◆ Work required
Keep only those lines of the records that include the string "chains".

(Data excerpts)
****************
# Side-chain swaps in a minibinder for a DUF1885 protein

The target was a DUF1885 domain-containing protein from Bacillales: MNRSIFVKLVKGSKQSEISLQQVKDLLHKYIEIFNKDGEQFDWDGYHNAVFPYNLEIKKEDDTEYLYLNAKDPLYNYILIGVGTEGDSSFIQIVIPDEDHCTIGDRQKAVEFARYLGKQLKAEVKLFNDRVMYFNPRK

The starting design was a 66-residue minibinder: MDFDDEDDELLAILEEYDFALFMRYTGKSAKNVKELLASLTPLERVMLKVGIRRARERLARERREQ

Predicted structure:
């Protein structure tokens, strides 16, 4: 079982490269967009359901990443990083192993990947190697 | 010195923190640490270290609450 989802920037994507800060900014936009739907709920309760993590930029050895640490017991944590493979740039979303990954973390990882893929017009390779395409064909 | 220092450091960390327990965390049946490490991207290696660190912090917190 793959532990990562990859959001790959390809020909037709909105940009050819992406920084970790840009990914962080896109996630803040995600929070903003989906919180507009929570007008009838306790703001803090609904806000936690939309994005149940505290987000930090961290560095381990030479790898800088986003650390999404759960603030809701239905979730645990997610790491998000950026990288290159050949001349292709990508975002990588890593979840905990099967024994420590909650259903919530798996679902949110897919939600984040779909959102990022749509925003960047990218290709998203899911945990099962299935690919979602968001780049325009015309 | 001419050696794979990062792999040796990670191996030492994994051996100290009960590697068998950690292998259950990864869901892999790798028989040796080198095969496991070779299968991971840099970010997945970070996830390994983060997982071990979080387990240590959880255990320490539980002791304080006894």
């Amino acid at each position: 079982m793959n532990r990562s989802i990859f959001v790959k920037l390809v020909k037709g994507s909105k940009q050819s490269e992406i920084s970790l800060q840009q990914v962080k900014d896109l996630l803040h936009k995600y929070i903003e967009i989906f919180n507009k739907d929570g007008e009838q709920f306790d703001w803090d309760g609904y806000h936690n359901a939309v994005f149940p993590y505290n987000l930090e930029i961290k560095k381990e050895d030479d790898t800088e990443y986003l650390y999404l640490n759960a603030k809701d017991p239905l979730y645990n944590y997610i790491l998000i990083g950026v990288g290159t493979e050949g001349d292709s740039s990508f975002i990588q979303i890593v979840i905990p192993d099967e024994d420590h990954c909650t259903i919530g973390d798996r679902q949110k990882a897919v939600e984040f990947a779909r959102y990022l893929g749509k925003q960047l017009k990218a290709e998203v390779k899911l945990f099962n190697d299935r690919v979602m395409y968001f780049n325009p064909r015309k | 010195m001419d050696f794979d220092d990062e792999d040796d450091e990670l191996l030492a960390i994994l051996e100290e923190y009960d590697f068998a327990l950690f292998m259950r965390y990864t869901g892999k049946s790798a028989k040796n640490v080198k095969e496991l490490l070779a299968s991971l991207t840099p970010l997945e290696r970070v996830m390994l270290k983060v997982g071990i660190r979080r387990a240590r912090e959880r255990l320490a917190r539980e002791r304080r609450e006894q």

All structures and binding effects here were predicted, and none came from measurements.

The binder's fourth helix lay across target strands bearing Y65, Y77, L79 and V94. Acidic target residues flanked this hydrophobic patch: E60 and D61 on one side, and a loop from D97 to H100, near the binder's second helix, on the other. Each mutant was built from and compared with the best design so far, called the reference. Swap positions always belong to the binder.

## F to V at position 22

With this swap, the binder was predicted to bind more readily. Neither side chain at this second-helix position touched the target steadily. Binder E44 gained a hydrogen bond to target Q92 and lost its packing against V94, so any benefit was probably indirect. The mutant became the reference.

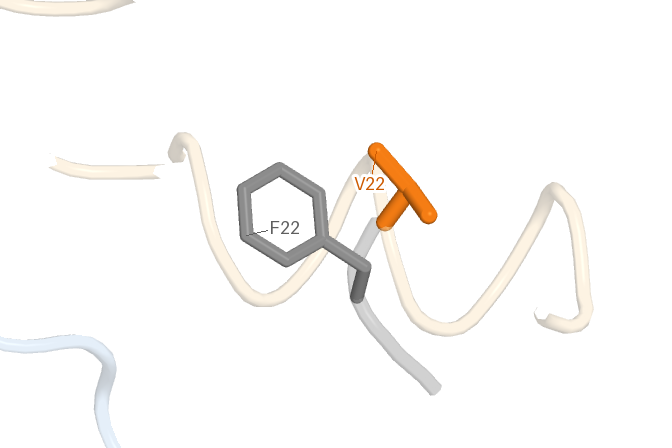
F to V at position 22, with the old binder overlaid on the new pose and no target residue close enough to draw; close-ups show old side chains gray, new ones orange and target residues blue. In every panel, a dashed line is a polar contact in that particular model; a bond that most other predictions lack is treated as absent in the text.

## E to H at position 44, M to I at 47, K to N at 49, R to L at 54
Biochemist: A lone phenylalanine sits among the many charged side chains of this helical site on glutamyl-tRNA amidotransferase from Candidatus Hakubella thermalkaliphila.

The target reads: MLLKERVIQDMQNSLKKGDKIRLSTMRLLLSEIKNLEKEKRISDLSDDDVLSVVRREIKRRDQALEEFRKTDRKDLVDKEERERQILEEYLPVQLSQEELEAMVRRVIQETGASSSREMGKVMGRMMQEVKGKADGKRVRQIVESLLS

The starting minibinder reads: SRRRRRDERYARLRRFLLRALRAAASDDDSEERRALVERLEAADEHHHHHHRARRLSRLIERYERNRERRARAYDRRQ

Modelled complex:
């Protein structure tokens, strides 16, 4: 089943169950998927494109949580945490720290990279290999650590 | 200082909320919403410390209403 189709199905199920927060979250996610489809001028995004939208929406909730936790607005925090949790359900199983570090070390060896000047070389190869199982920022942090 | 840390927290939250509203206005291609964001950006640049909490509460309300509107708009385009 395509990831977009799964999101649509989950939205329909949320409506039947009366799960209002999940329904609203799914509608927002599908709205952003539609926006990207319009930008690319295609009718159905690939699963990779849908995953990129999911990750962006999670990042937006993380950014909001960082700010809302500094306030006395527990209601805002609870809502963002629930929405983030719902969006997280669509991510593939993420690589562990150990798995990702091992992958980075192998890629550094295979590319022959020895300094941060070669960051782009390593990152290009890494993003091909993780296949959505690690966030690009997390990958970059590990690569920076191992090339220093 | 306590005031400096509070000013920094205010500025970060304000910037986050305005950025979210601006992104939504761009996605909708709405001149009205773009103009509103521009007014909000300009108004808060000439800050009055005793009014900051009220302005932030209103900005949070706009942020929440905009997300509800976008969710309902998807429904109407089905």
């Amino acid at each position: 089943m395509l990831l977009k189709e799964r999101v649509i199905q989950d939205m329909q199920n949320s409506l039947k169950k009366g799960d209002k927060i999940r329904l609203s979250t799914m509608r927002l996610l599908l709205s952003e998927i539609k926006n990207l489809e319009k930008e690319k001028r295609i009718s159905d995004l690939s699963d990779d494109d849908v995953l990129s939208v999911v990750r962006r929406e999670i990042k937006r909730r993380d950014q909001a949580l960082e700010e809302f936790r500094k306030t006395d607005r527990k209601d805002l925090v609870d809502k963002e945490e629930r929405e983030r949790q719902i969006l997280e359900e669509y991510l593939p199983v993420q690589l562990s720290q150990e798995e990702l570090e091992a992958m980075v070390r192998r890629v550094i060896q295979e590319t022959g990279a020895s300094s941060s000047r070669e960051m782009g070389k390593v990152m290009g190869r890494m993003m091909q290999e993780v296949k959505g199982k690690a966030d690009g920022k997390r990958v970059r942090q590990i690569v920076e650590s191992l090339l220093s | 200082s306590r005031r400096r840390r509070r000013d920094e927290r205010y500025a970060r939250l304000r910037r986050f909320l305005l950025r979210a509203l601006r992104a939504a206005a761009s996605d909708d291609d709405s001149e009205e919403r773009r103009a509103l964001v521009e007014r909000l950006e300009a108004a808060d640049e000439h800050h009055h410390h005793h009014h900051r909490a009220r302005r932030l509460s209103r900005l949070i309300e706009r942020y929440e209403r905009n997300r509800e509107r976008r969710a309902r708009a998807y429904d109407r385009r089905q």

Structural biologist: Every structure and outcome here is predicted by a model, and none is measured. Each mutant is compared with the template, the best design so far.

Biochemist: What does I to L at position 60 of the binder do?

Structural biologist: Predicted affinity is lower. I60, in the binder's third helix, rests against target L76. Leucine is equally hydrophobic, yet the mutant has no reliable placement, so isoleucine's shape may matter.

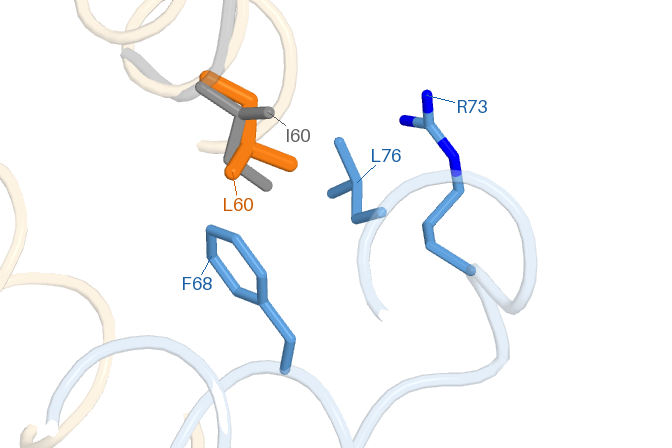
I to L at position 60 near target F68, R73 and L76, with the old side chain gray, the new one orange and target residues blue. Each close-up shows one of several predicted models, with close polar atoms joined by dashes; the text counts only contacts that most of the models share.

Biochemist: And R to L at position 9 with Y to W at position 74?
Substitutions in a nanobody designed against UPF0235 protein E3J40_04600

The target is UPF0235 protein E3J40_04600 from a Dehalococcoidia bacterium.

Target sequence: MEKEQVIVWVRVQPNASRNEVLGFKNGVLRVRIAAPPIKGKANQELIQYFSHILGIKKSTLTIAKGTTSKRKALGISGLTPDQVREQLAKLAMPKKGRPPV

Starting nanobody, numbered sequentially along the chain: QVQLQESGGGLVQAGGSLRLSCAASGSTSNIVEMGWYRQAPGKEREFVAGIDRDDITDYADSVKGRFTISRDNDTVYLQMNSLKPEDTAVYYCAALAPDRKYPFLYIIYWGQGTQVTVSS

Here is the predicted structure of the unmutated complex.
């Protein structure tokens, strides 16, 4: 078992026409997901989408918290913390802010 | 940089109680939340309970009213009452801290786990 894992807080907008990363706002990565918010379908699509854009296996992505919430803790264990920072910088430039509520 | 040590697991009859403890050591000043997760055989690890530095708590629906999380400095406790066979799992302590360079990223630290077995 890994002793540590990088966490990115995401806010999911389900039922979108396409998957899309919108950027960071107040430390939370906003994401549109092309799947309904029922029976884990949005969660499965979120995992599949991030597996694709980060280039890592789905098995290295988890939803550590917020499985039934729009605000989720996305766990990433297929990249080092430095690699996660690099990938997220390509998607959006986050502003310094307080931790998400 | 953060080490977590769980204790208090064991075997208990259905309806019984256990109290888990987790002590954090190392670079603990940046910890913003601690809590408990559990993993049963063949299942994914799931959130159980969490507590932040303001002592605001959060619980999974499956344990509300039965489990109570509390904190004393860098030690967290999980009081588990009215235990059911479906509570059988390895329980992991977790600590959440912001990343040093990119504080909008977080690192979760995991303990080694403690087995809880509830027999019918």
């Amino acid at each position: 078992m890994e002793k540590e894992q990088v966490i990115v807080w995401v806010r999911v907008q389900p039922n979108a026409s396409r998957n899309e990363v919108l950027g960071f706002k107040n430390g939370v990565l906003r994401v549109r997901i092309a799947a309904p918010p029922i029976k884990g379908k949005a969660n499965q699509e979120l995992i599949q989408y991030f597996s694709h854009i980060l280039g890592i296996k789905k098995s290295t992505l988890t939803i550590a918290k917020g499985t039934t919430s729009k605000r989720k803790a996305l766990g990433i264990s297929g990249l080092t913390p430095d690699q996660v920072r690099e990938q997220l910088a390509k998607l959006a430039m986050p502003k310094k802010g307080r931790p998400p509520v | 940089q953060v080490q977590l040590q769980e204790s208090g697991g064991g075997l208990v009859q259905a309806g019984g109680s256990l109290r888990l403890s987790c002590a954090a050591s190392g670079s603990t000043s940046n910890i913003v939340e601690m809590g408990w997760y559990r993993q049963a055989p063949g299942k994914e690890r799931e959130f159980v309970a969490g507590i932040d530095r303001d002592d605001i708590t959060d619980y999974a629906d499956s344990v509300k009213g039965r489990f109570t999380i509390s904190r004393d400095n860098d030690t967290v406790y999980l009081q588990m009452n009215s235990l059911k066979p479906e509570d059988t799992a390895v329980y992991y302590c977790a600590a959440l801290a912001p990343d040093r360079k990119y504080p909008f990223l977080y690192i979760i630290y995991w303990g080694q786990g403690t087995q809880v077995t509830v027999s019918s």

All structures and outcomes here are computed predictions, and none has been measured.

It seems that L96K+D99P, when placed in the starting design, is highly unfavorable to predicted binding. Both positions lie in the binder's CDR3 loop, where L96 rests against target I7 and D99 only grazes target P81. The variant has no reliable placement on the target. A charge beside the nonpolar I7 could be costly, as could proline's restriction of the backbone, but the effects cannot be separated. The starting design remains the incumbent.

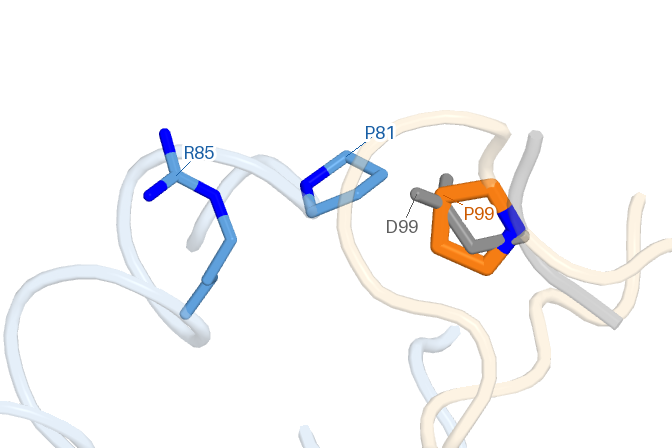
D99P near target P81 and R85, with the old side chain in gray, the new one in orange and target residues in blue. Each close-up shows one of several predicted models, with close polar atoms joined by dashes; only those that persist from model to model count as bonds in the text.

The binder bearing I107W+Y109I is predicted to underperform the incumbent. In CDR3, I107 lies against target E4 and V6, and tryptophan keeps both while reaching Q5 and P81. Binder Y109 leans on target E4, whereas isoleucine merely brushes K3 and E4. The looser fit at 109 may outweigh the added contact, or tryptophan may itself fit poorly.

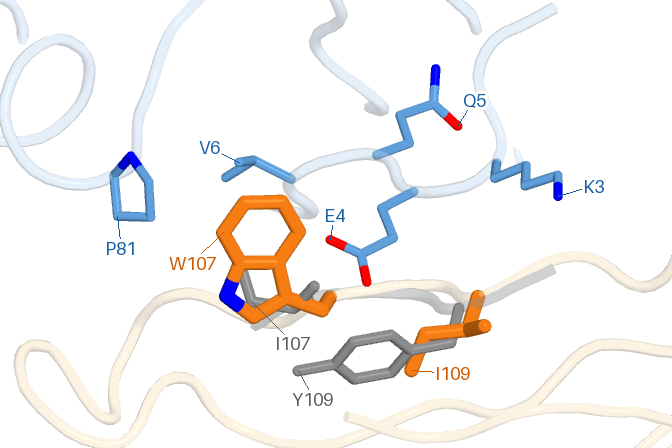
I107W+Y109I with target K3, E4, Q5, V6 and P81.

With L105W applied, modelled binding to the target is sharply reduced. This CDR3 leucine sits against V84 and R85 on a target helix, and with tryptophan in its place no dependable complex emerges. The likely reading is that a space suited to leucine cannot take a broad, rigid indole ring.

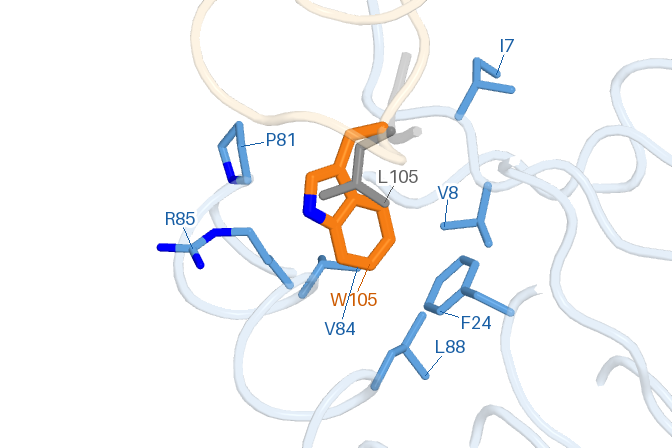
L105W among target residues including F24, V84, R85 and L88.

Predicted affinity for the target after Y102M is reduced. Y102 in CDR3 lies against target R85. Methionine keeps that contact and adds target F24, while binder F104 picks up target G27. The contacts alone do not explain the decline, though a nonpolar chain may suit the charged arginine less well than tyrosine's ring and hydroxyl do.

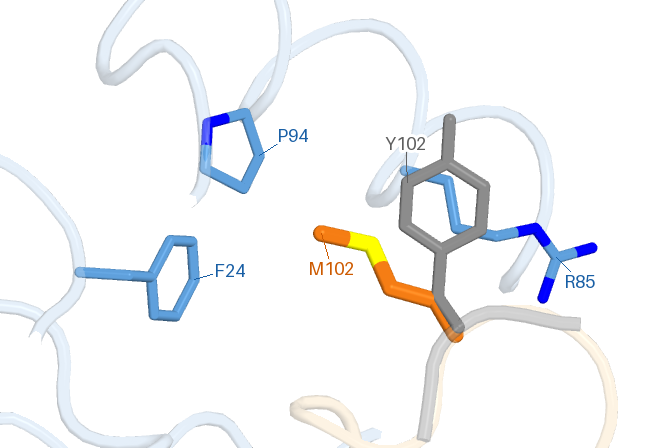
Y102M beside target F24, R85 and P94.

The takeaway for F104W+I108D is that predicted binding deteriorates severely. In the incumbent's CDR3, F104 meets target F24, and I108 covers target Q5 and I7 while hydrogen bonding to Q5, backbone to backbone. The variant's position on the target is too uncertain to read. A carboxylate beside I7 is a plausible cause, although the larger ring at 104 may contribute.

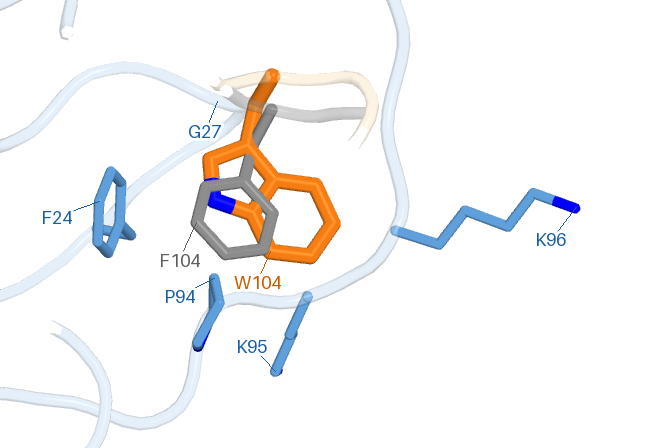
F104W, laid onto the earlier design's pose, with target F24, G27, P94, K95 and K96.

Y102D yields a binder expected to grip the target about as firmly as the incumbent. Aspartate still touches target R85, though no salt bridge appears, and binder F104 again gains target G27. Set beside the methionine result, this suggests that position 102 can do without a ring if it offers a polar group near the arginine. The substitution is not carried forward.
****************
◆ Solution
F to V at position 22, with the old binder overlaid on the new pose and no target residue close enough to draw; close-ups show old side chains gray, new ones orange and target residues blue. In every panel, a dashed line is a polar contact in that particular model; a bond that most other predictions lack is treated as absent in the text.
Biochemist: A lone phenylalanine sits among the many charged side chains of this helical site on glutamyl-tRNA amidotransferase from Candidatus Hakubella thermalkaliphila.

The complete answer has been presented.